■ ACTIVITY
Only the lines below, from the one with "# Side-chain replacements" through the one with "Computed backbone of", are to be written out, exactly.

# # # #

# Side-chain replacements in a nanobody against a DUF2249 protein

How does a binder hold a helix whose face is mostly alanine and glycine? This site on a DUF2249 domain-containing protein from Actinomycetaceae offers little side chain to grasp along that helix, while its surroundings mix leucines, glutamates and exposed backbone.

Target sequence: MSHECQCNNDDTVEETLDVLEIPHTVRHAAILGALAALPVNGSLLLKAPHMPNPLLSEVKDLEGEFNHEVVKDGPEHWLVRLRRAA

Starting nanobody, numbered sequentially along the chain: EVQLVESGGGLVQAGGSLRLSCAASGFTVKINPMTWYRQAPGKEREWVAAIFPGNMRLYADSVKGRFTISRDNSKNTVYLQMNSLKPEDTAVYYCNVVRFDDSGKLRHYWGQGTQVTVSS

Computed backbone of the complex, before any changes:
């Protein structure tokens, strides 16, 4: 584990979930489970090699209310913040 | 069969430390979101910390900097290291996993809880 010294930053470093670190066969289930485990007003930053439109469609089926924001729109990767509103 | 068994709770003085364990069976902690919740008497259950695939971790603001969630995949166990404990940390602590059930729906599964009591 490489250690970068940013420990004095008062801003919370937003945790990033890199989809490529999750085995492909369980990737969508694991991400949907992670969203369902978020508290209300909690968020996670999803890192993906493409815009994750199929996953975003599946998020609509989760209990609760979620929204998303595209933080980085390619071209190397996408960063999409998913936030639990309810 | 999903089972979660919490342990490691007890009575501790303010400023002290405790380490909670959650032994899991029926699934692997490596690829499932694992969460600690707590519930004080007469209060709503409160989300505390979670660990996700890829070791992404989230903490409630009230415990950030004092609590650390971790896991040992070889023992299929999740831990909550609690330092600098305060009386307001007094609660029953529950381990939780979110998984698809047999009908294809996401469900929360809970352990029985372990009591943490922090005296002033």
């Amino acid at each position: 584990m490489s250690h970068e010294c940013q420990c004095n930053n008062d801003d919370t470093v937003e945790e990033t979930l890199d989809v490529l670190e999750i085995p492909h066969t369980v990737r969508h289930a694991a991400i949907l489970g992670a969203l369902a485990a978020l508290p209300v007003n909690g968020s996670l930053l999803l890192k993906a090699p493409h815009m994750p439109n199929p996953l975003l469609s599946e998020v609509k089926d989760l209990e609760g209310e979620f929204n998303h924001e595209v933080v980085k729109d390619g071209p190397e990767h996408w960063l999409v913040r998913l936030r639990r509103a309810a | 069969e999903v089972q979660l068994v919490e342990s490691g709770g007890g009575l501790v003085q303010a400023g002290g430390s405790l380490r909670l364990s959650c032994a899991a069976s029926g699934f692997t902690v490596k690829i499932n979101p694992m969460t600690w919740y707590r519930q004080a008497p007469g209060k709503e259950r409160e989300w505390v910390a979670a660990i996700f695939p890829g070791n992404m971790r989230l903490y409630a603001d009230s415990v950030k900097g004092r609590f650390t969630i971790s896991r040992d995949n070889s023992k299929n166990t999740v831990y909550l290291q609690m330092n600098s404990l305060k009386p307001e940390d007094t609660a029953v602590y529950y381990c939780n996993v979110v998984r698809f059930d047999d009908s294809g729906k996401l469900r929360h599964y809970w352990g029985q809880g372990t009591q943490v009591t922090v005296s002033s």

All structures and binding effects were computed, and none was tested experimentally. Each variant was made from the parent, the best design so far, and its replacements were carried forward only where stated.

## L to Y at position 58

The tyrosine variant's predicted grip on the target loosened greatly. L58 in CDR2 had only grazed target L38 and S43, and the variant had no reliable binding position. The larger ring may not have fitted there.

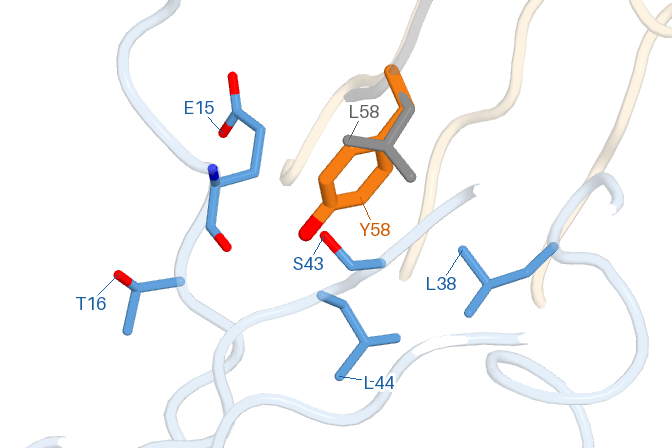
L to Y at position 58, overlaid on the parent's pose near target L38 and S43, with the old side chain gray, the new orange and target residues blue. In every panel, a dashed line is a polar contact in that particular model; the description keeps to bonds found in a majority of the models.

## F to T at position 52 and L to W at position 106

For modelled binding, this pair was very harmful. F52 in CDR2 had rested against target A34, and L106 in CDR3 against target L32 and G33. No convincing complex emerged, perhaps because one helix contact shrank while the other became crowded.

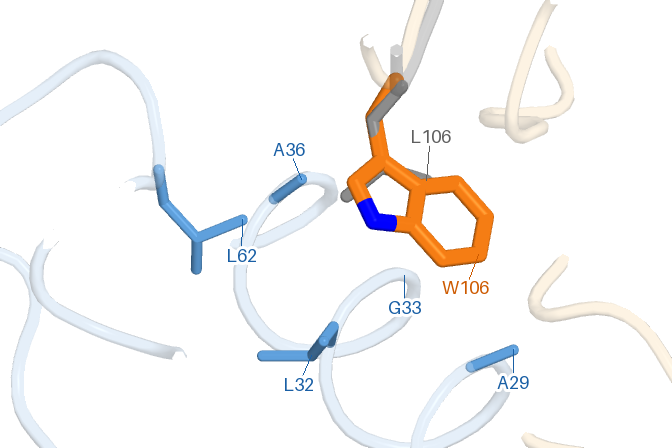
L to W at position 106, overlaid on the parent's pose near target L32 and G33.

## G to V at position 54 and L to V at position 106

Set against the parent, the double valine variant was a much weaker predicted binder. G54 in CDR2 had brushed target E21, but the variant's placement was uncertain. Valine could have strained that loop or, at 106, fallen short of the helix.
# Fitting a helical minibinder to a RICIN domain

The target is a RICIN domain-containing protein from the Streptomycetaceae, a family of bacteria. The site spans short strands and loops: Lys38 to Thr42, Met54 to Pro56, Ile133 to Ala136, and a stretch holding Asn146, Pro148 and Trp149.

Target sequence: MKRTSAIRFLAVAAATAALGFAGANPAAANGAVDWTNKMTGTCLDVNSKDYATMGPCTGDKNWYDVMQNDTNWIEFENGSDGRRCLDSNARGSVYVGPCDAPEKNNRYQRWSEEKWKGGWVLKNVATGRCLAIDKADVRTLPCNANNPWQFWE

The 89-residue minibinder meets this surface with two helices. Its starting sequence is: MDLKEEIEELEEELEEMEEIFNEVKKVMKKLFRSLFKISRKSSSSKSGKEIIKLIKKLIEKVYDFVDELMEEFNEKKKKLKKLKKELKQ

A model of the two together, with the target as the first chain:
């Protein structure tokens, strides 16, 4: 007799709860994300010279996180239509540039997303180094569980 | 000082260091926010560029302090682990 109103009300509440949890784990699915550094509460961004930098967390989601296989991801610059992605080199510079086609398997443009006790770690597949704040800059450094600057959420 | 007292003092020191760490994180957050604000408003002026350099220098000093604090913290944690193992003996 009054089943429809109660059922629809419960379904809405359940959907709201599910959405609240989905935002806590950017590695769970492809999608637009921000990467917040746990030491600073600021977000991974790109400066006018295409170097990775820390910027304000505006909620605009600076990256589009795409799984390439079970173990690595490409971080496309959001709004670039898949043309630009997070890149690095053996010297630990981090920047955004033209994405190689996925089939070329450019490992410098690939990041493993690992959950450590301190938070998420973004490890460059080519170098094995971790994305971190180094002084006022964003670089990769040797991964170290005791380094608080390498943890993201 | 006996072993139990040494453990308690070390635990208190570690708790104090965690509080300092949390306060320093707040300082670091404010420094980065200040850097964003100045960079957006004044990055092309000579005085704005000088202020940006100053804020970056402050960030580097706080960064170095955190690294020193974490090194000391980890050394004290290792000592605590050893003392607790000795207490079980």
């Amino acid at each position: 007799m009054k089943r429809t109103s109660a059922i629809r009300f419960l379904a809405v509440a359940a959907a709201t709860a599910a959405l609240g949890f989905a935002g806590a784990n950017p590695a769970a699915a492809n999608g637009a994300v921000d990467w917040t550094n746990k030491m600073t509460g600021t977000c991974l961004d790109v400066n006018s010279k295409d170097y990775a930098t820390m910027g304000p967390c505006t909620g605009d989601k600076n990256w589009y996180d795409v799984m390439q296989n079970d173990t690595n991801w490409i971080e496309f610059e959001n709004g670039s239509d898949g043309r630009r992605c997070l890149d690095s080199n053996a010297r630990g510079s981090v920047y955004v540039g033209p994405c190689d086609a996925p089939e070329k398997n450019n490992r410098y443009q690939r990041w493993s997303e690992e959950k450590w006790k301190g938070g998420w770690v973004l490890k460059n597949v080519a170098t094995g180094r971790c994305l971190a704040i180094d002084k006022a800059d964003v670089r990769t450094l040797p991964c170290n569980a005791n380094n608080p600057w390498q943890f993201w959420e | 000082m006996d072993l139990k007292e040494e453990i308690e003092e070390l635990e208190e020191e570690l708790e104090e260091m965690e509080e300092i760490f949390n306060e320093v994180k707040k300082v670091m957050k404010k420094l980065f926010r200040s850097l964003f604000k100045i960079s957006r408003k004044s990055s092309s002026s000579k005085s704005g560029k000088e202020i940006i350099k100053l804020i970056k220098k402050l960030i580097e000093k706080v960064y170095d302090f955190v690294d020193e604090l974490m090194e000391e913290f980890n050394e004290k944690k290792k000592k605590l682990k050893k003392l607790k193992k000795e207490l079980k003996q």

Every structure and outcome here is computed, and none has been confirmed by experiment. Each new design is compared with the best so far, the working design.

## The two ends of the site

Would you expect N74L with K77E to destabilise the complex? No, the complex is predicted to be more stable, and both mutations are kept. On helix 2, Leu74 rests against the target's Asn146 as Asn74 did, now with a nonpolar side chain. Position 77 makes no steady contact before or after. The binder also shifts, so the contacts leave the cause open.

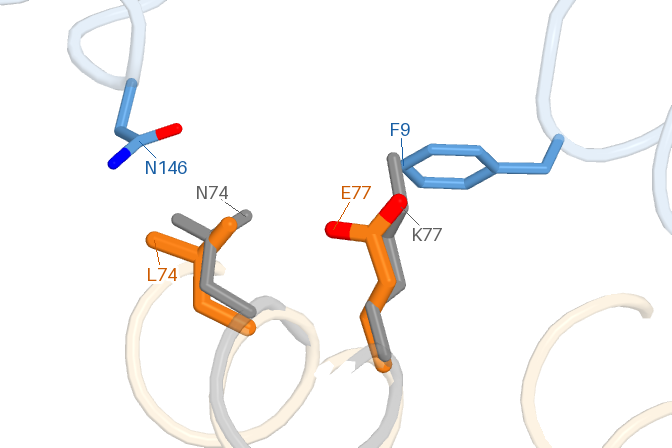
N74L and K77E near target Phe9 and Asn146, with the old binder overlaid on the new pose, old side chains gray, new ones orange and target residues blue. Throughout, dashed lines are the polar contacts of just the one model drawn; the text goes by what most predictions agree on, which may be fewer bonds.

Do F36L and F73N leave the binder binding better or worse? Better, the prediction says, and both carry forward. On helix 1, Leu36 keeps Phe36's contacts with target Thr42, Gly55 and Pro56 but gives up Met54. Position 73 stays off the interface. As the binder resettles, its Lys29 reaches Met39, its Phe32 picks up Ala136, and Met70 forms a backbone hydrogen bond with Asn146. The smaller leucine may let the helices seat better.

# # # #

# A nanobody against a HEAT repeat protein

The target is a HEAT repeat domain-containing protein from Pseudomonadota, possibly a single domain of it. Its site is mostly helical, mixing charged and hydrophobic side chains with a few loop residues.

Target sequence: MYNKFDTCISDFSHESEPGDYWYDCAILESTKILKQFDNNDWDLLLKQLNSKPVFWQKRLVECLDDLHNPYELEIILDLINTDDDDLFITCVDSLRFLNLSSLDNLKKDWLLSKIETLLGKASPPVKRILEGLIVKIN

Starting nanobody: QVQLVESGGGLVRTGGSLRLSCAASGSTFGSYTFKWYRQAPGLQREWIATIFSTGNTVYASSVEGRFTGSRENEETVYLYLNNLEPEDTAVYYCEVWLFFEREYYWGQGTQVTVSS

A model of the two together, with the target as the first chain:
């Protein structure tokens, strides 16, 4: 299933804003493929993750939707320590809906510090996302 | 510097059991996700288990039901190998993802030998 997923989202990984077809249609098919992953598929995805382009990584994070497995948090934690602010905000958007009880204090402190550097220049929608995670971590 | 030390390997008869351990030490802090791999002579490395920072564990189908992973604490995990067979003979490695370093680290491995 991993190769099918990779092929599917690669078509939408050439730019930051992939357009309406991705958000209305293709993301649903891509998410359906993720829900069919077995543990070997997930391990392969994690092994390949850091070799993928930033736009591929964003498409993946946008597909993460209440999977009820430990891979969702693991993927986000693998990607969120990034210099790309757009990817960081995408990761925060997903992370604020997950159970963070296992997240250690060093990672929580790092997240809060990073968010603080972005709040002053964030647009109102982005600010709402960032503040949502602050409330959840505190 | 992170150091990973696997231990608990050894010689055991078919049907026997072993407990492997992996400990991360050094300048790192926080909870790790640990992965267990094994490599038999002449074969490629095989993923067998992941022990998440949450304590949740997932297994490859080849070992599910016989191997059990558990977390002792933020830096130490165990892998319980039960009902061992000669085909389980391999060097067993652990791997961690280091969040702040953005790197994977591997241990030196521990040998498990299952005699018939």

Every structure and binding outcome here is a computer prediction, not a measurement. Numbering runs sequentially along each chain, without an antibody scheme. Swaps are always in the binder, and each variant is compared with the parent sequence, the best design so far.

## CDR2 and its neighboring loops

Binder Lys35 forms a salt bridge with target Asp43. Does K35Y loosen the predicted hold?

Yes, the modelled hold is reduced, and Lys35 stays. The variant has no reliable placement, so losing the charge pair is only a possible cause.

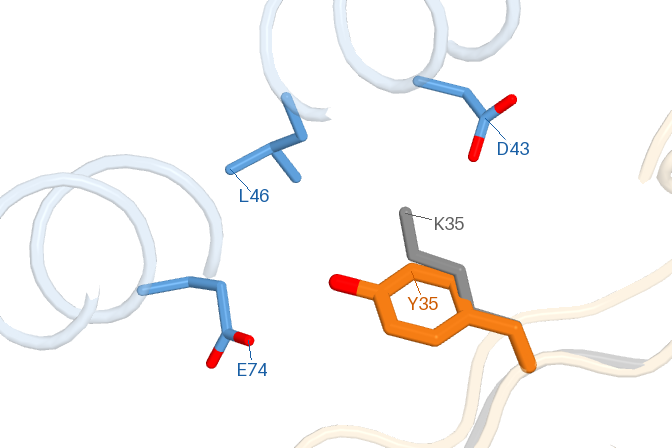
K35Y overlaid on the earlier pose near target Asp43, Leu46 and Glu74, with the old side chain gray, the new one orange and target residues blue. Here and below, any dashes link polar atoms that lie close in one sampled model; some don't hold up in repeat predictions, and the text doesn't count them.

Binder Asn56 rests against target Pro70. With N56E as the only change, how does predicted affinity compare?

# # # #

■ SOLUTION
# Side-chain replacements in a nanobody against a DUF2249 protein

How does a binder hold a helix whose face is mostly alanine and glycine? This site on a DUF2249 domain-containing protein from Actinomycetaceae offers little side chain to grasp along that helix, while its surroundings mix leucines, glutamates and exposed backbone.

Target sequence: MSHECQCNNDDTVEETLDVLEIPHTVRHAAILGALAALPVNGSLLLKAPHMPNPLLSEVKDLEGEFNHEVVKDGPEHWLVRLRRAA

Starting nanobody, numbered sequentially along the chain: EVQLVESGGGLVQAGGSLRLSCAASGFTVKINPMTWYRQAPGKEREWVAAIFPGNMRLYADSVKGRFTISRDNSKNTVYLQMNSLKPEDTAVYYCNVVRFDDSGKLRHYWGQGTQVTVSS

Computed backbone of the complex, before any changes:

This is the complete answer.